Durrants Managing Director Dominic Parravani assesses the Chancellor of the Exchequer’s stamp duty changes – designed to stimulate the property market.
With post-Covid demand for property at a welcome high level, one thing was needed to help create what could be the most active market since the great recession: greater affordability.
Now the Chancellor has gone a long way to help through his mini-budget. From 8th July 2020 until 31st March 2021 there will be a temporary stamp duty holiday on the first £500,000 of all property sales in England and Northern Ireland. This does not affect Scotland and Wales, which have their own property transaction tax regimes.
Under Sunak’s change buyers of second homes and buy-to-let properties will also benefit, but will still have to pay the existing 3% extra duty due on the entire price.
During this tax holiday, the average stamp duty bill will fall by £4,500, and almost nine out of ten people buying a main home this year will pay no stamp duty at all. Anyone buying a home for around £475,000 will save almost £14,000 in tax.
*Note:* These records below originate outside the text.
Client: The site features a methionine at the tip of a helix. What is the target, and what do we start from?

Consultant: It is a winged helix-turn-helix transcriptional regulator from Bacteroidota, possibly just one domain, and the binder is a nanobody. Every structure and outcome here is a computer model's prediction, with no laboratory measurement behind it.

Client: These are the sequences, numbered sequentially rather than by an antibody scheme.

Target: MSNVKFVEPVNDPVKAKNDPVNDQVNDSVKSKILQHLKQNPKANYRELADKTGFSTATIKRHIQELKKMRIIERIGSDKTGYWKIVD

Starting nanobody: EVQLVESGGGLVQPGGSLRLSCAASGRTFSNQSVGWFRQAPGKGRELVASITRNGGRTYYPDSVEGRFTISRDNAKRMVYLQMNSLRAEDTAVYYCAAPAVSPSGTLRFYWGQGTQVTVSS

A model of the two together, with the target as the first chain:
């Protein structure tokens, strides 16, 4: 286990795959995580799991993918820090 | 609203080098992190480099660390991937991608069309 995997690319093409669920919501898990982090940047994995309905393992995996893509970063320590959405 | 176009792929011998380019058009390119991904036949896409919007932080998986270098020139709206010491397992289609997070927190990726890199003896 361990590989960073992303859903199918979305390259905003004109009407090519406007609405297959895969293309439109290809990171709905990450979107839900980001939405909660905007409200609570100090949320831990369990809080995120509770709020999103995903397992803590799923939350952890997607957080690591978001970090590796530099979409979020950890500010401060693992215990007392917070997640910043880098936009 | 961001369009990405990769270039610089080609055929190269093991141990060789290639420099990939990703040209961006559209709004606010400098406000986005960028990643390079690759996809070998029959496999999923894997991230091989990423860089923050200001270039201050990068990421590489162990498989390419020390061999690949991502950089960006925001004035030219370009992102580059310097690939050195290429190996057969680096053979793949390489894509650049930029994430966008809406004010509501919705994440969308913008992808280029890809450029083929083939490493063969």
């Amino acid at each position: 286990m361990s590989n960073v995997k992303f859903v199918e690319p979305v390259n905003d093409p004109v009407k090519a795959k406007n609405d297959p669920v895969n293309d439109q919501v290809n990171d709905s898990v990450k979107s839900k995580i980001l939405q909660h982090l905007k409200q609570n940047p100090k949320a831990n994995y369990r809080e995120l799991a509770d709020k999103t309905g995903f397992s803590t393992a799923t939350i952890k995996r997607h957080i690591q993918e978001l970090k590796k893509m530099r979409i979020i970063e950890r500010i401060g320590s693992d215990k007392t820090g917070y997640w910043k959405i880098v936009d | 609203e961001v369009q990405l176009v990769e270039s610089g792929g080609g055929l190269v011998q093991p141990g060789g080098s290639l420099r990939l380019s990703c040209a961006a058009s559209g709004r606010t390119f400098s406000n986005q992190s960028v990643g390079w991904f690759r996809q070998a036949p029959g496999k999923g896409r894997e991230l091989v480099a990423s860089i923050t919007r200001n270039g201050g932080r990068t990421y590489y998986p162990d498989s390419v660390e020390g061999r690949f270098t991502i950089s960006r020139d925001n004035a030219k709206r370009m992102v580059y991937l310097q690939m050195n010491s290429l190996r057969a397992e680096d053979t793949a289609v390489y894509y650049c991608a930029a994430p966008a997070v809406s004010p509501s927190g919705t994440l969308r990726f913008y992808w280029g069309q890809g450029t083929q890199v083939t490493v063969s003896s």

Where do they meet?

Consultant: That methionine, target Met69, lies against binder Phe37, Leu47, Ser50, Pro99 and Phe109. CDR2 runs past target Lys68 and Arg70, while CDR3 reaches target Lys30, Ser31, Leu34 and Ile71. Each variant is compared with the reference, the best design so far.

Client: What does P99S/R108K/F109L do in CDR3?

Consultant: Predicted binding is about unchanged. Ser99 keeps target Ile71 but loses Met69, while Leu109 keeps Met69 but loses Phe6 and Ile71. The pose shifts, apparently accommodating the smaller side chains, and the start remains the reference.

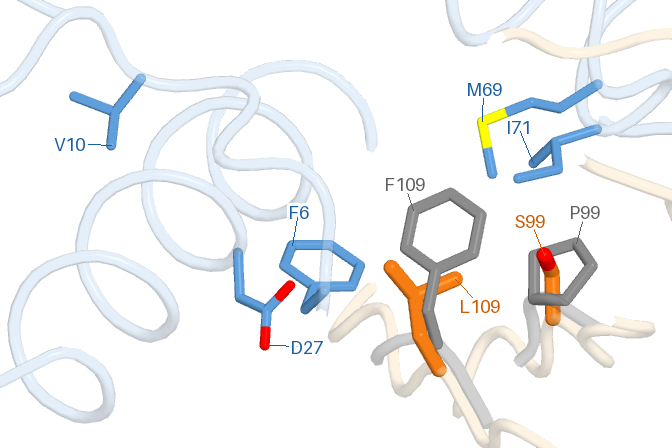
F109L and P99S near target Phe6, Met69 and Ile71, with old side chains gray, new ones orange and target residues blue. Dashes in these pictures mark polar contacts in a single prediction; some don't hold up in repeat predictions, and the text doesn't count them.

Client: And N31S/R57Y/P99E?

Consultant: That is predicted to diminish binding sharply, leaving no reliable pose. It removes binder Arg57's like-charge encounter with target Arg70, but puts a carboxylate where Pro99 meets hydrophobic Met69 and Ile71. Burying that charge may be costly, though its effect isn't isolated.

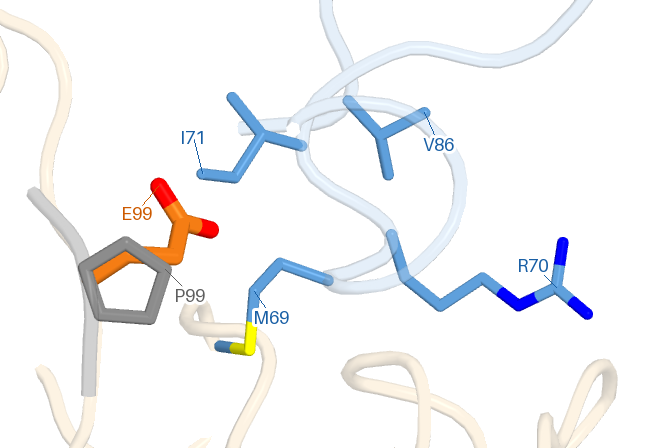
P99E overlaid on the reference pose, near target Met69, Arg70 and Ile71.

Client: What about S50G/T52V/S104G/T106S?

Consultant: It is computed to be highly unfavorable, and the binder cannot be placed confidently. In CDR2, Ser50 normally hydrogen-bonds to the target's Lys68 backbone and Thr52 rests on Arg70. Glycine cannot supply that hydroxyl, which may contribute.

We in the property industry have long called for the government to overhaul a tax that has become a serious hindrance to buyers. Although seen as unfair by many, the government’s annual return from stamp duty is around £12bn – roughly equivalent to 2% of the Treasury’s total tax income. However even the Prime Minister has said in the past that he wanted to scrap stamp duty up to £500,000 and reduce the top rate – on homes costing more than £1.5 million – from 12% to 7%.
With the Halifax announcing, unsurprisingly, that house prices have fallen during the four months of lockdown, the new stamp duty level and the increased desire by many to make a lifestyle change mean this is the best time for years to buy a property. As any farmer will tell you, make hay while the sun shines.